What the exercise asks
For each record that follows, give it back exactly, with no pictures included.

Excerpted records
■ ■ ■ ■ ■ ■ ■

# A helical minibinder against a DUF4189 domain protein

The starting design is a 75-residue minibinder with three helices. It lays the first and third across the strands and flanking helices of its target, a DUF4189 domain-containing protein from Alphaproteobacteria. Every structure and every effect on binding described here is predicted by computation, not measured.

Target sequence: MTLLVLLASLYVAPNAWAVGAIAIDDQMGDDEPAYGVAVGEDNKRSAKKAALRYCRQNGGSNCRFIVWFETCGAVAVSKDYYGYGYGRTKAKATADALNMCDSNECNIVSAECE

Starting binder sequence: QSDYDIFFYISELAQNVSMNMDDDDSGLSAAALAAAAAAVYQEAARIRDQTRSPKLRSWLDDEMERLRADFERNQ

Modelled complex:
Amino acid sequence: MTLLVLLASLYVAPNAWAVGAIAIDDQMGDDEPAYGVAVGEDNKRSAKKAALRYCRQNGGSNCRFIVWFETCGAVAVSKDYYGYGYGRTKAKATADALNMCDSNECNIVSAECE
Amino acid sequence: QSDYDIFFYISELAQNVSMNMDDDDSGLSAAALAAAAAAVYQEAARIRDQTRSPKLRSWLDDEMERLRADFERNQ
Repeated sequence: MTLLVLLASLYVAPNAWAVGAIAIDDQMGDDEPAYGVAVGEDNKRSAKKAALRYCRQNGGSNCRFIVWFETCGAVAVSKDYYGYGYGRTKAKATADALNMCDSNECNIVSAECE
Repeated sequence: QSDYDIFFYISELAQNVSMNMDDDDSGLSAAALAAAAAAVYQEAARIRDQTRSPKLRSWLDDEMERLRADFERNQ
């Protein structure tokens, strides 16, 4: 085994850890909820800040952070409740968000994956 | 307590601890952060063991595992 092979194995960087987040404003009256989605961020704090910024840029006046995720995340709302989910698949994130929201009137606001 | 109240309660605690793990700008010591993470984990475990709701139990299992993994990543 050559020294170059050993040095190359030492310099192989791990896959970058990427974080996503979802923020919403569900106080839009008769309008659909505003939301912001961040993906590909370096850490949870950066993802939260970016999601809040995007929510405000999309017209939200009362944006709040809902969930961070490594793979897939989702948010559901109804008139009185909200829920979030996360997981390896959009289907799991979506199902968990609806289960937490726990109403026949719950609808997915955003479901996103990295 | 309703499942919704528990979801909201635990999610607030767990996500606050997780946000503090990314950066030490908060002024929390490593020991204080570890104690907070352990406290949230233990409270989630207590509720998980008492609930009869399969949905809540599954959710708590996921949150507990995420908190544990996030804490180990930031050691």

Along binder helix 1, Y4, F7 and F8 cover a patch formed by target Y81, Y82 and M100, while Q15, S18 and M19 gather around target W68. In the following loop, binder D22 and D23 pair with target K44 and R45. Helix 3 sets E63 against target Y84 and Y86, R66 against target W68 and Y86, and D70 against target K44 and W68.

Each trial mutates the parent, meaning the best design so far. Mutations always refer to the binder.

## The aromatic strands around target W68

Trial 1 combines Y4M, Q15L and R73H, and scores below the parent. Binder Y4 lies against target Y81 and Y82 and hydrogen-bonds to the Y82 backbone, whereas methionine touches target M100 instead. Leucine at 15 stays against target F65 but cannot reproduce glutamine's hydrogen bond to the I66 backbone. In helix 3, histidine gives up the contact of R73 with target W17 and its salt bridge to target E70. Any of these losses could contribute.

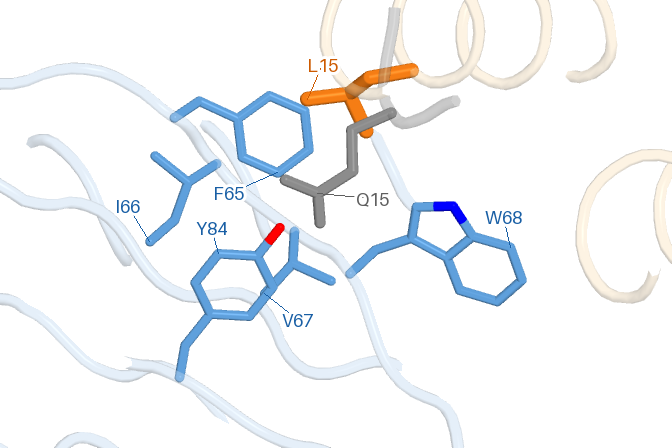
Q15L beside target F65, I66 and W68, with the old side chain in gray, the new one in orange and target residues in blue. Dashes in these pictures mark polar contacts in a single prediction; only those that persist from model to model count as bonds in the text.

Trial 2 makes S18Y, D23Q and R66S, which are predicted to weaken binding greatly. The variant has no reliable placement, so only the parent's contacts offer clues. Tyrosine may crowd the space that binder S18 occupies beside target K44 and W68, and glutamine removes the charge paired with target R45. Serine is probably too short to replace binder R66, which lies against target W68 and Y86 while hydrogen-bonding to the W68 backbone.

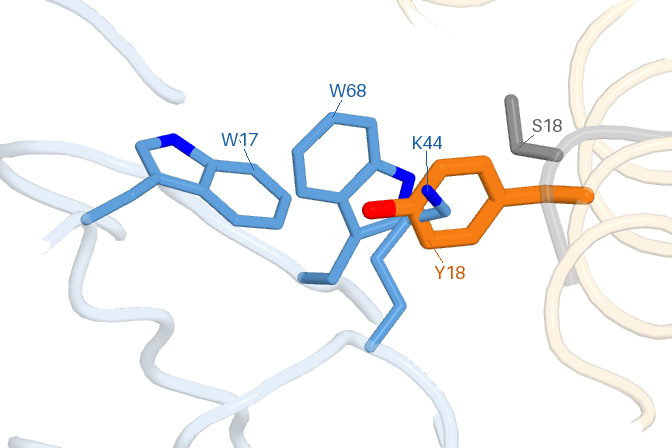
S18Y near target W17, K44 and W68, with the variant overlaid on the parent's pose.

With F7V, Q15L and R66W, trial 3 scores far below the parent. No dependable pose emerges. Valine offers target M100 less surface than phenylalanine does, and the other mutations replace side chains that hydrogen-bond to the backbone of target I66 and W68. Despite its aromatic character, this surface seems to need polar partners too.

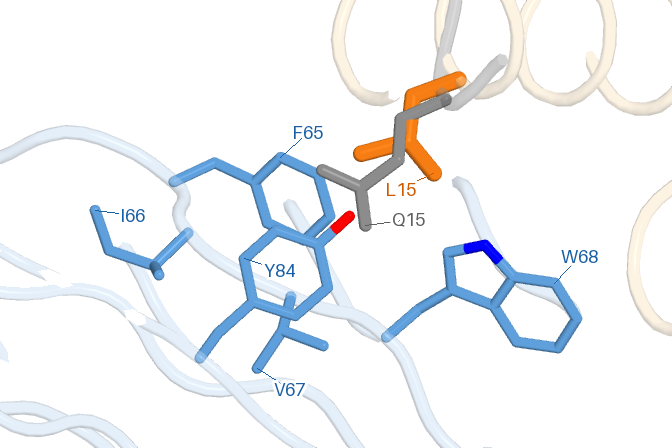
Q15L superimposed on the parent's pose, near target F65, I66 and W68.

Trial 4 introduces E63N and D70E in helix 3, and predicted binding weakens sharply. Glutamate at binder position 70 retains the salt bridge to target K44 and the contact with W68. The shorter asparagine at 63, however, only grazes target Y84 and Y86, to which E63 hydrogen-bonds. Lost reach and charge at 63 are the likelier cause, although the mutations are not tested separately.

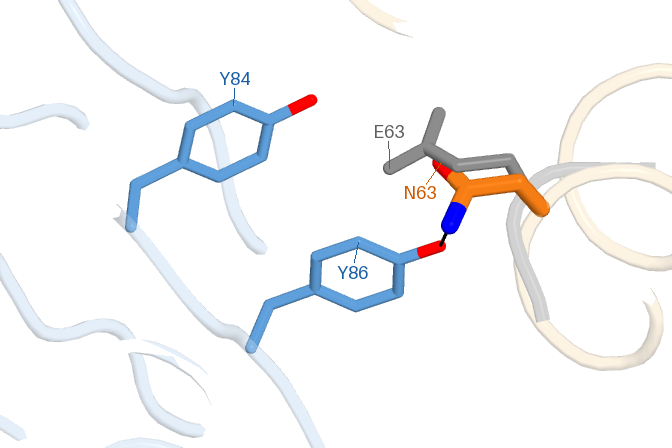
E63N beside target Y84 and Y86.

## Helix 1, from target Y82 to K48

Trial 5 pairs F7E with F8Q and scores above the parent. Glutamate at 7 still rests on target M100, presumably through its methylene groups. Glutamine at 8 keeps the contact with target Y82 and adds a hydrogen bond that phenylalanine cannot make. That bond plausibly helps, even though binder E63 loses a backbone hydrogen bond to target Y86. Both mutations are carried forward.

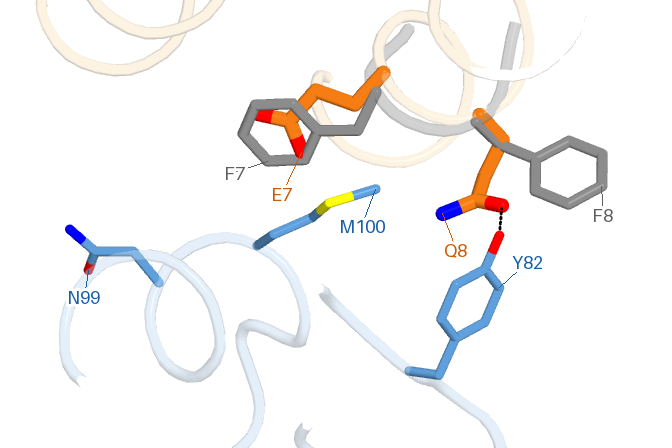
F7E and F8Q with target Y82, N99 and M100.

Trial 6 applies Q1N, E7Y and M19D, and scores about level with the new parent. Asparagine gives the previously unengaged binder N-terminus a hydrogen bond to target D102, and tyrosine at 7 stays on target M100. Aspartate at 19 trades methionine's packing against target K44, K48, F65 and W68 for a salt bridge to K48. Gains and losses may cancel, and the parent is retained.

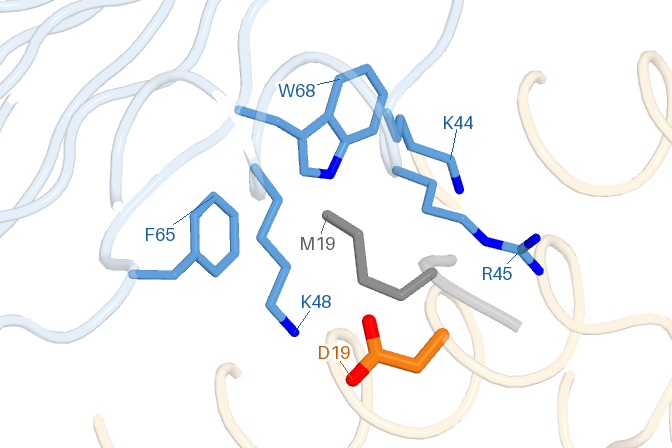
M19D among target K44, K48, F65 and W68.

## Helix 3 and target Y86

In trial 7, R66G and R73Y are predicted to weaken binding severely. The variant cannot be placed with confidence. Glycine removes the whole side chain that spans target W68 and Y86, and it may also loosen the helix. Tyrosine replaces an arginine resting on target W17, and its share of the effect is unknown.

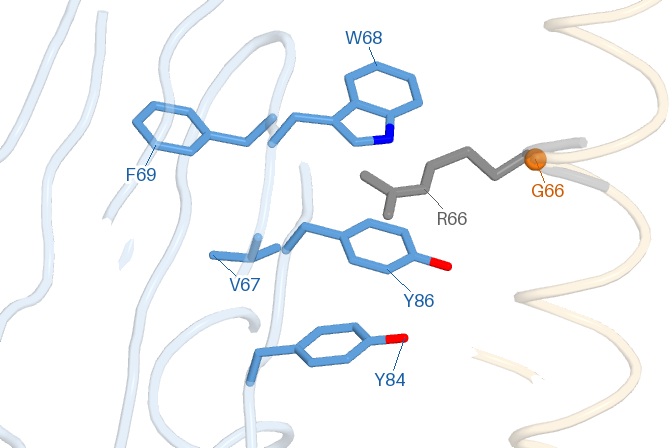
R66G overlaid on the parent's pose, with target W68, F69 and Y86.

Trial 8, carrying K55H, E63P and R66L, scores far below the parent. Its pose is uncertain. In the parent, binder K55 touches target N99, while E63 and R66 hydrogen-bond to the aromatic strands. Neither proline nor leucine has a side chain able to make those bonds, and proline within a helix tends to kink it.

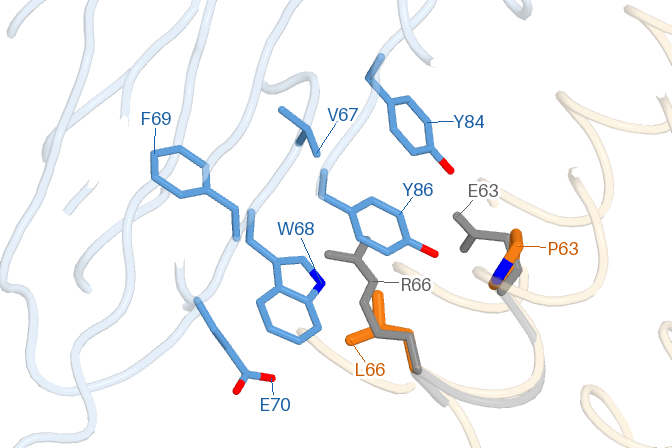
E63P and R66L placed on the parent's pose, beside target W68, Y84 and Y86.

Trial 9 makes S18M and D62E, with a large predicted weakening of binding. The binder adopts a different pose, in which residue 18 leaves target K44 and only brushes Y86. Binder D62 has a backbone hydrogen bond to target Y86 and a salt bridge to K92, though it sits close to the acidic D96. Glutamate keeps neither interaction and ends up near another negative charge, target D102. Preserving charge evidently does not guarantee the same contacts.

■ ■ ■ ■ ■ ■ ■

Answer for the task
# A helical minibinder against a DUF4189 domain protein

The starting design is a 75-residue minibinder with three helices. It lays the first and third across the strands and flanking helices of its target, a DUF4189 domain-containing protein from Alphaproteobacteria. Every structure and every effect on binding described here is predicted by computation, not measured.

Target sequence: MTLLVLLASLYVAPNAWAVGAIAIDDQMGDDEPAYGVAVGEDNKRSAKKAALRYCRQNGGSNCRFIVWFETCGAVAVSKDYYGYGYGRTKAKATADALNMCDSNECNIVSAECE

Starting binder sequence: QSDYDIFFYISELAQNVSMNMDDDDSGLSAAALAAAAAAVYQEAARIRDQTRSPKLRSWLDDEMERLRADFERNQ

Modelled complex:
Amino acid sequence: MTLLVLLASLYVAPNAWAVGAIAIDDQMGDDEPAYGVAVGEDNKRSAKKAALRYCRQNGGSNCRFIVWFETCGAVAVSKDYYGYGYGRTKAKATADALNMCDSNECNIVSAECE
Amino acid sequence: QSDYDIFFYISELAQNVSMNMDDDDSGLSAAALAAAAAAVYQEAARIRDQTRSPKLRSWLDDEMERLRADFERNQ
Repeated sequence: MTLLVLLASLYVAPNAWAVGAIAIDDQMGDDEPAYGVAVGEDNKRSAKKAALRYCRQNGGSNCRFIVWFETCGAVAVSKDYYGYGYGRTKAKATADALNMCDSNECNIVSAECE
Repeated sequence: QSDYDIFFYISELAQNVSMNMDDDDSGLSAAALAAAAAAVYQEAARIRDQTRSPKLRSWLDDEMERLRADFERNQ
């Protein structure tokens, strides 16, 4: 085994850890909820800040952070409740968000994956 | 307590601890952060063991595992 092979194995960087987040404003009256989605961020704090910024840029006046995720995340709302989910698949994130929201009137606001 | 109240309660605690793990700008010591993470984990475990709701139990299992993994990543 050559020294170059050993040095190359030492310099192989791990896959970058990427974080996503979802923020919403569900106080839009008769309008659909505003939301912001961040993906590909370096850490949870950066993802939260970016999601809040995007929510405000999309017209939200009362944006709040809902969930961070490594793979897939989702948010559901109804008139009185909200829920979030996360997981390896959009289907799991979506199902968990609806289960937490726990109403026949719950609808997915955003479901996103990295 | 309703499942919704528990979801909201635990999610607030767990996500606050997780946000503090990314950066030490908060002024929390490593020991204080570890104690907070352990406290949230233990409270989630207590509720998980008492609930009869399969949905809540599954959710708590996921949150507990995420908190544990996030804490180990930031050691």

Along binder helix 1, Y4, F7 and F8 cover a patch formed by target Y81, Y82 and M100, while Q15, S18 and M19 gather around target W68. In the following loop, binder D22 and D23 pair with target K44 and R45. Helix 3 sets E63 against target Y84 and Y86, R66 against target W68 and Y86, and D70 against target K44 and W68.

Each trial mutates the parent, meaning the best design so far. Mutations always refer to the binder.

## The aromatic strands around target W68

Trial 1 combines Y4M, Q15L and R73H, and scores below the parent. Binder Y4 lies against target Y81 and Y82 and hydrogen-bonds to the Y82 backbone, whereas methionine touches target M100 instead. Leucine at 15 stays against target F65 but cannot reproduce glutamine's hydrogen bond to the I66 backbone. In helix 3, histidine gives up the contact of R73 with target W17 and its salt bridge to target E70. Any of these losses could contribute.

Q15L beside target F65, I66 and W68, with the old side chain in gray, the new one in orange and target residues in blue. Dashes in these pictures mark polar contacts in a single prediction; only those that persist from model to model count as bonds in the text.

Trial 2 makes S18Y, D23Q and R66S, which are predicted to weaken binding greatly. The variant has no reliable placement, so only the parent's contacts offer clues. Tyrosine may crowd the space that binder S18 occupies beside target K44 and W68, and glutamine removes the charge paired with target R45. Serine is probably too short to replace binder R66, which lies against target W68 and Y86 while hydrogen-bonding to the W68 backbone.

S18Y near target W17, K44 and W68, with the variant overlaid on the parent's pose.

With F7V, Q15L and R66W, trial 3 scores far below the parent. No dependable pose emerges. Valine offers target M100 less surface than phenylalanine does, and the other mutations replace side chains that hydrogen-bond to the backbone of target I66 and W68. Despite its aromatic character, this surface seems to need polar partners too.

Q15L superimposed on the parent's pose, near target F65, I66 and W68.

Trial 4 introduces E63N and D70E in helix 3, and predicted binding weakens sharply. Glutamate at binder position 70 retains the salt bridge to target K44 and the contact with W68. The shorter asparagine at 63, however, only grazes target Y84 and Y86, to which E63 hydrogen-bonds. Lost reach and charge at 63 are the likelier cause, although the mutations are not tested separately.

E63N beside target Y84 and Y86.

## Helix 1, from target Y82 to K48

Trial 5 pairs F7E with F8Q and scores above the parent. Glutamate at 7 still rests on target M100, presumably through its methylene groups. Glutamine at 8 keeps the contact with target Y82 and adds a hydrogen bond that phenylalanine cannot make. That bond plausibly helps, even though binder E63 loses a backbone hydrogen bond to target Y86. Both mutations are carried forward.

F7E and F8Q with target Y82, N99 and M100.

Trial 6 applies Q1N, E7Y and M19D, and scores about level with the new parent. Asparagine gives the previously unengaged binder N-terminus a hydrogen bond to target D102, and tyrosine at 7 stays on target M100. Aspartate at 19 trades methionine's packing against target K44, K48, F65 and W68 for a salt bridge to K48. Gains and losses may cancel, and the parent is retained.

M19D among target K44, K48, F65 and W68.

## Helix 3 and target Y86

In trial 7, R66G and R73Y are predicted to weaken binding severely. The variant cannot be placed with confidence. Glycine removes the whole side chain that spans target W68 and Y86, and it may also loosen the helix. Tyrosine replaces an arginine resting on target W17, and its share of the effect is unknown.

R66G overlaid on the parent's pose, with target W68, F69 and Y86.

Trial 8, carrying K55H, E63P and R66L, scores far below the parent. Its pose is uncertain. In the parent, binder K55 touches target N99, while E63 and R66 hydrogen-bond to the aromatic strands. Neither proline nor leucine has a side chain able to make those bonds, and proline within a helix tends to kink it.

E63P and R66L placed on the parent's pose, beside target W68, Y84 and Y86.

Trial 9 makes S18M and D62E, with a large predicted weakening of binding. The binder adopts a different pose, in which residue 18 leaves target K44 and only brushes Y86. Binder D62 has a backbone hydrogen bond to target Y86 and a salt bridge to K92, though it sits close to the acidic D96. Glutamate keeps neither interaction and ends up near another negative charge, target D102. Preserving charge evidently does not guarantee the same contacts.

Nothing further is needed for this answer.